● ENTRIES SUPPLIED:
════
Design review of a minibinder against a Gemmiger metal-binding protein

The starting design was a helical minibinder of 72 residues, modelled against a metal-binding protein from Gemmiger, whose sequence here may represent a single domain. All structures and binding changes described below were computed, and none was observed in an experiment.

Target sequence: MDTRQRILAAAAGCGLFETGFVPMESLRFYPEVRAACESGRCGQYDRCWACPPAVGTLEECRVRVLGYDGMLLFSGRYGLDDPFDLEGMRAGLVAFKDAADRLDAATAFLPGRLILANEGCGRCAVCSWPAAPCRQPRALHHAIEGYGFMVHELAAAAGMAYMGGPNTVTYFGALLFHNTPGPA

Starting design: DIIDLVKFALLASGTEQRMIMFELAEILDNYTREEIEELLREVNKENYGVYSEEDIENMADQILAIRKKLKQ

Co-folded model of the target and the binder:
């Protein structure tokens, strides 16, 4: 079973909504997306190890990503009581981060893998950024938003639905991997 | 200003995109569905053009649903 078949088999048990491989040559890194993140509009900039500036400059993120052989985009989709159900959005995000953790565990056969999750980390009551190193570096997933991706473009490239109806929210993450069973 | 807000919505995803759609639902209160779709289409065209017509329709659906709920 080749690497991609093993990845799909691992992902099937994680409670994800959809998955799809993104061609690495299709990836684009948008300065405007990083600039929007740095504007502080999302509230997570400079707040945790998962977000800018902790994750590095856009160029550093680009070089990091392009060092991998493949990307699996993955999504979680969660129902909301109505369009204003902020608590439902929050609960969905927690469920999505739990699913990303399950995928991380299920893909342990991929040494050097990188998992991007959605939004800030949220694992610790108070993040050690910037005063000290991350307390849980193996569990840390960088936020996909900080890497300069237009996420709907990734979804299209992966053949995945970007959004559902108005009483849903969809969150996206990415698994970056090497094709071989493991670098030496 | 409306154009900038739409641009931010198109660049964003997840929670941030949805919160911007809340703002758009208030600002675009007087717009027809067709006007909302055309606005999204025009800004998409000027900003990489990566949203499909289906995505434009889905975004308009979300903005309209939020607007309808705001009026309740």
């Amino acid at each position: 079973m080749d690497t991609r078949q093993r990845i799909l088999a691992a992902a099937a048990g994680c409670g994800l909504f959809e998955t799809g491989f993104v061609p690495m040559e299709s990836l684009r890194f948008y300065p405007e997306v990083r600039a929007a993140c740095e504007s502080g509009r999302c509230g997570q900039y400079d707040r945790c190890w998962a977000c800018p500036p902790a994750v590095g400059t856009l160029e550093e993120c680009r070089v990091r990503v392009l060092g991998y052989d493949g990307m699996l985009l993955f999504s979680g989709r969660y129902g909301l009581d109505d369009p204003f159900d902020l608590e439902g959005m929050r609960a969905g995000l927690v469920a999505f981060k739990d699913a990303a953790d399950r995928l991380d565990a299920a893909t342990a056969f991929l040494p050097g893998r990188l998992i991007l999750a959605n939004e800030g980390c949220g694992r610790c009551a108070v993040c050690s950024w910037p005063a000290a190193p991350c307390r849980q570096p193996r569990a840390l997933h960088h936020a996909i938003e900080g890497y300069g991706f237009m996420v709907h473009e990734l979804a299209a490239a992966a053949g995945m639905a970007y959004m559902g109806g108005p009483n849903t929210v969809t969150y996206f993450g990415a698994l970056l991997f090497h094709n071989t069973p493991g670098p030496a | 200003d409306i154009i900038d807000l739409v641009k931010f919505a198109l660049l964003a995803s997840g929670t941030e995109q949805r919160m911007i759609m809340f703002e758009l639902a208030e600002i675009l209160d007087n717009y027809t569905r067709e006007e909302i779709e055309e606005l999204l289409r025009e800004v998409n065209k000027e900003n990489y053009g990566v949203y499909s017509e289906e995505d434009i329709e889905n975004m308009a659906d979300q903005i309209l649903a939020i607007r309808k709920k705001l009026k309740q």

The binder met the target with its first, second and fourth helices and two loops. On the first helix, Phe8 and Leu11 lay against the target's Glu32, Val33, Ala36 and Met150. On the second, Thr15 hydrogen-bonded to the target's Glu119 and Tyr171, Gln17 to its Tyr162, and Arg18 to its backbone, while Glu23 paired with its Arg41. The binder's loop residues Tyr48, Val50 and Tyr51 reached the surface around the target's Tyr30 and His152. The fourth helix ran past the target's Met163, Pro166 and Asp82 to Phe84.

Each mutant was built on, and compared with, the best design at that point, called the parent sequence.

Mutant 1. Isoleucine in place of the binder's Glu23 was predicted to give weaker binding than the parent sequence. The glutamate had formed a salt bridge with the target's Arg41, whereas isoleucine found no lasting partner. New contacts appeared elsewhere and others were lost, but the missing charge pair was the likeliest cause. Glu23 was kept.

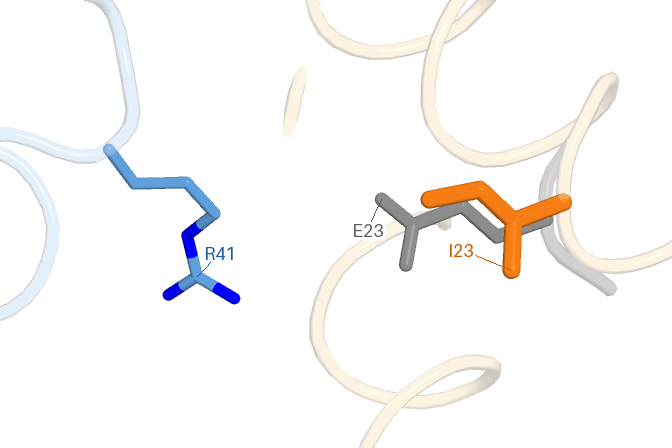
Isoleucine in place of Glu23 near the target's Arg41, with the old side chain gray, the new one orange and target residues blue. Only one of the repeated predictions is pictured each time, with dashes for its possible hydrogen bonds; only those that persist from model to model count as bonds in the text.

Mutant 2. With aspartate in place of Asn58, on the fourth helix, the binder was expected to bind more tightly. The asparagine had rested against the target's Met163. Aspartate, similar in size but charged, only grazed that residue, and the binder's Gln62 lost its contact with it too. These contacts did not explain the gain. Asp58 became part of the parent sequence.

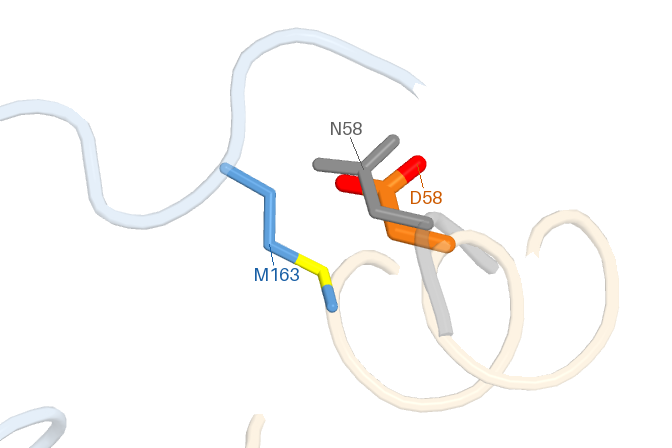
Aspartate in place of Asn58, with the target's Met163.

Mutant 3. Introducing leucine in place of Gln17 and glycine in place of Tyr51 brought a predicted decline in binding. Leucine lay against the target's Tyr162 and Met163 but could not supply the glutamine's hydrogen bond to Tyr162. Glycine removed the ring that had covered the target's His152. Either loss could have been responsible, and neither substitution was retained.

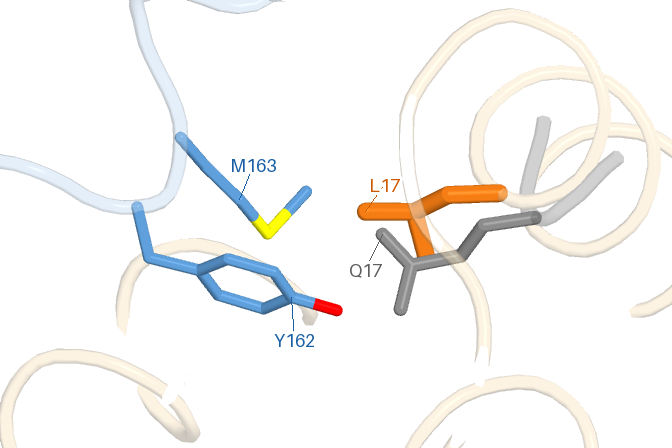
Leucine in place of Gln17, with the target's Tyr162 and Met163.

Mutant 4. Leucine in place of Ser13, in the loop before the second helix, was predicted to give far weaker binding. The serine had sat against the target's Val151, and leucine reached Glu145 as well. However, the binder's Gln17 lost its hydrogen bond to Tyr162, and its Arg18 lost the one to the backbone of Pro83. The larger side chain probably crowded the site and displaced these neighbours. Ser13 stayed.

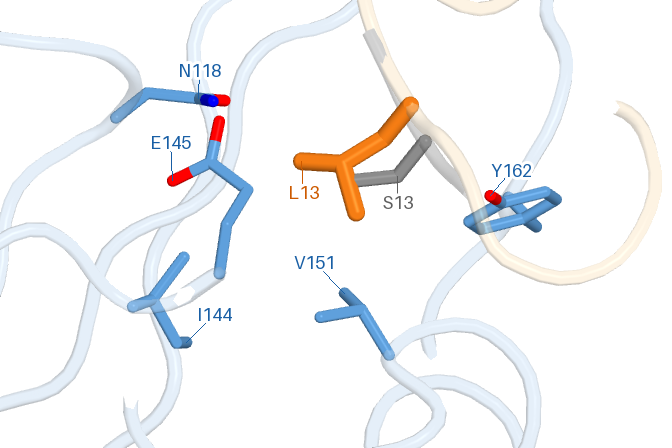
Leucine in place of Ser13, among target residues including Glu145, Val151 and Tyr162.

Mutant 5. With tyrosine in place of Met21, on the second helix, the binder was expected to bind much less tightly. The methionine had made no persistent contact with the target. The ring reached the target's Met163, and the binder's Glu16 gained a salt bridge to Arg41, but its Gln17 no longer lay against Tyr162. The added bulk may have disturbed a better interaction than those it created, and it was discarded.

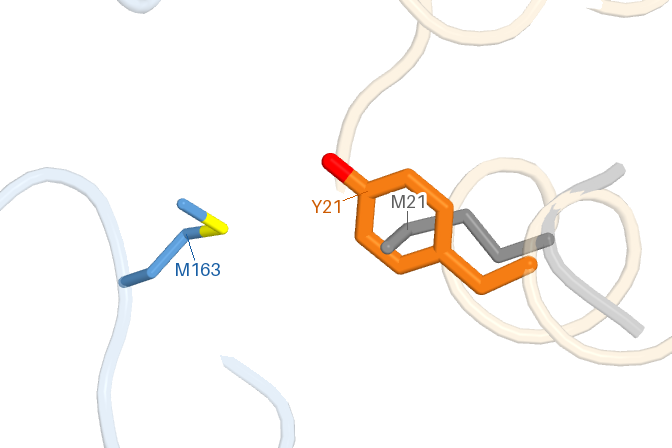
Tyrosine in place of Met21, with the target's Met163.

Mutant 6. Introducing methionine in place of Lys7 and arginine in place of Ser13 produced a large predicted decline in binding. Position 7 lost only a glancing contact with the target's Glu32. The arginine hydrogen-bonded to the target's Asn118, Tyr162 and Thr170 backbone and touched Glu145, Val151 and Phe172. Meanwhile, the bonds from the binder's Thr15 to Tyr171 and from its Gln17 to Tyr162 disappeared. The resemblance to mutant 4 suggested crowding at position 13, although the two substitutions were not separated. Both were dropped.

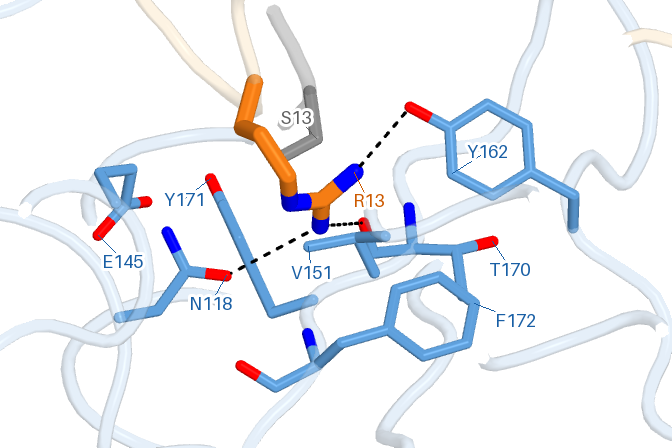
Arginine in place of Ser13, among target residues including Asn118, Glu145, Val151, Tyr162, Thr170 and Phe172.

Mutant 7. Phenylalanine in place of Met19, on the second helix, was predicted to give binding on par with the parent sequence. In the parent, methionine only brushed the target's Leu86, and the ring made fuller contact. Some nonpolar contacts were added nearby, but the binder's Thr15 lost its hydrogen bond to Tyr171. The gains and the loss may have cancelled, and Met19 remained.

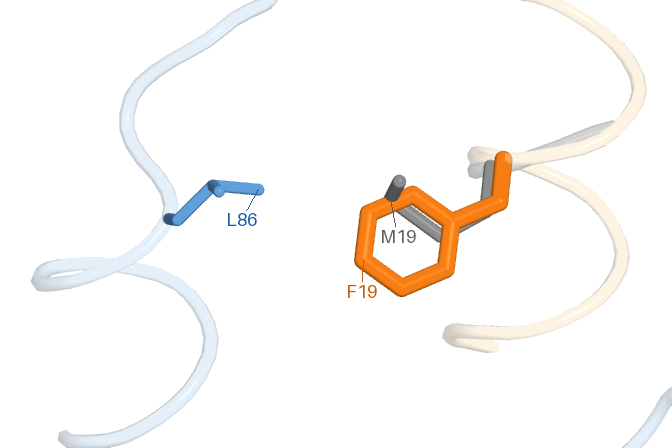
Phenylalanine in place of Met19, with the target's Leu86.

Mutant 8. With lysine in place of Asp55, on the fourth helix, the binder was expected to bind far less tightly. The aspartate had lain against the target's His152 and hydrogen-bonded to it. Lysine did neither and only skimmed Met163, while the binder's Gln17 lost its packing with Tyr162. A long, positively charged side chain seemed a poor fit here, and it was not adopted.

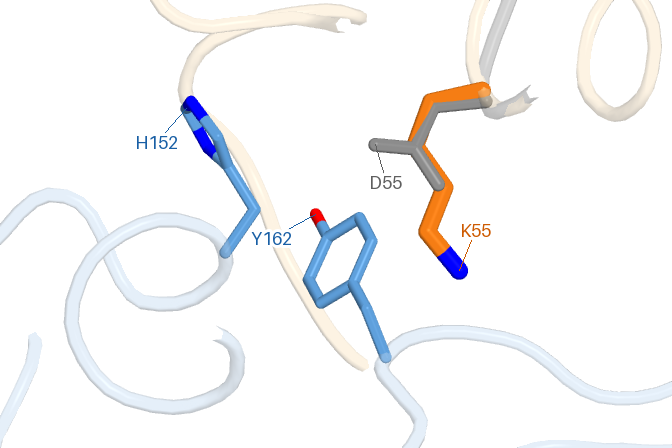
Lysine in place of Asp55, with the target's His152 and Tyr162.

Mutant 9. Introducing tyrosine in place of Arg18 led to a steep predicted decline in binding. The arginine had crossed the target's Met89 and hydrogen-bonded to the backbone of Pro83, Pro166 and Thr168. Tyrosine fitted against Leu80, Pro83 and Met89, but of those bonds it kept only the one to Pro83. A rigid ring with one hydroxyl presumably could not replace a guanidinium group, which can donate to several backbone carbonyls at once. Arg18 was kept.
════
● INSTRUCTIONS TO FOLLOW: In the entries above, which lines run from the one with "Phenylalanine in place of Met19, with" up to and including the one with "Lysine in place of Asp55, with"? Write them out exactly, without the pictures.

● OUTPUT FOR THIS TASK:
Phenylalanine in place of Met19, with the target's Leu86.

Mutant 8. With lysine in place of Asp55, on the fourth helix, the binder was expected to bind far less tightly. The aspartate had lain against the target's His152 and hydrogen-bonded to it. Lysine did neither and only skimmed Met163, while the binder's Gln17 lost its packing with Tyr162. A long, positively charged side chain seemed a poor fit here, and it was not adopted.

Lysine in place of Asp55, with the target's His152 and Tyr162.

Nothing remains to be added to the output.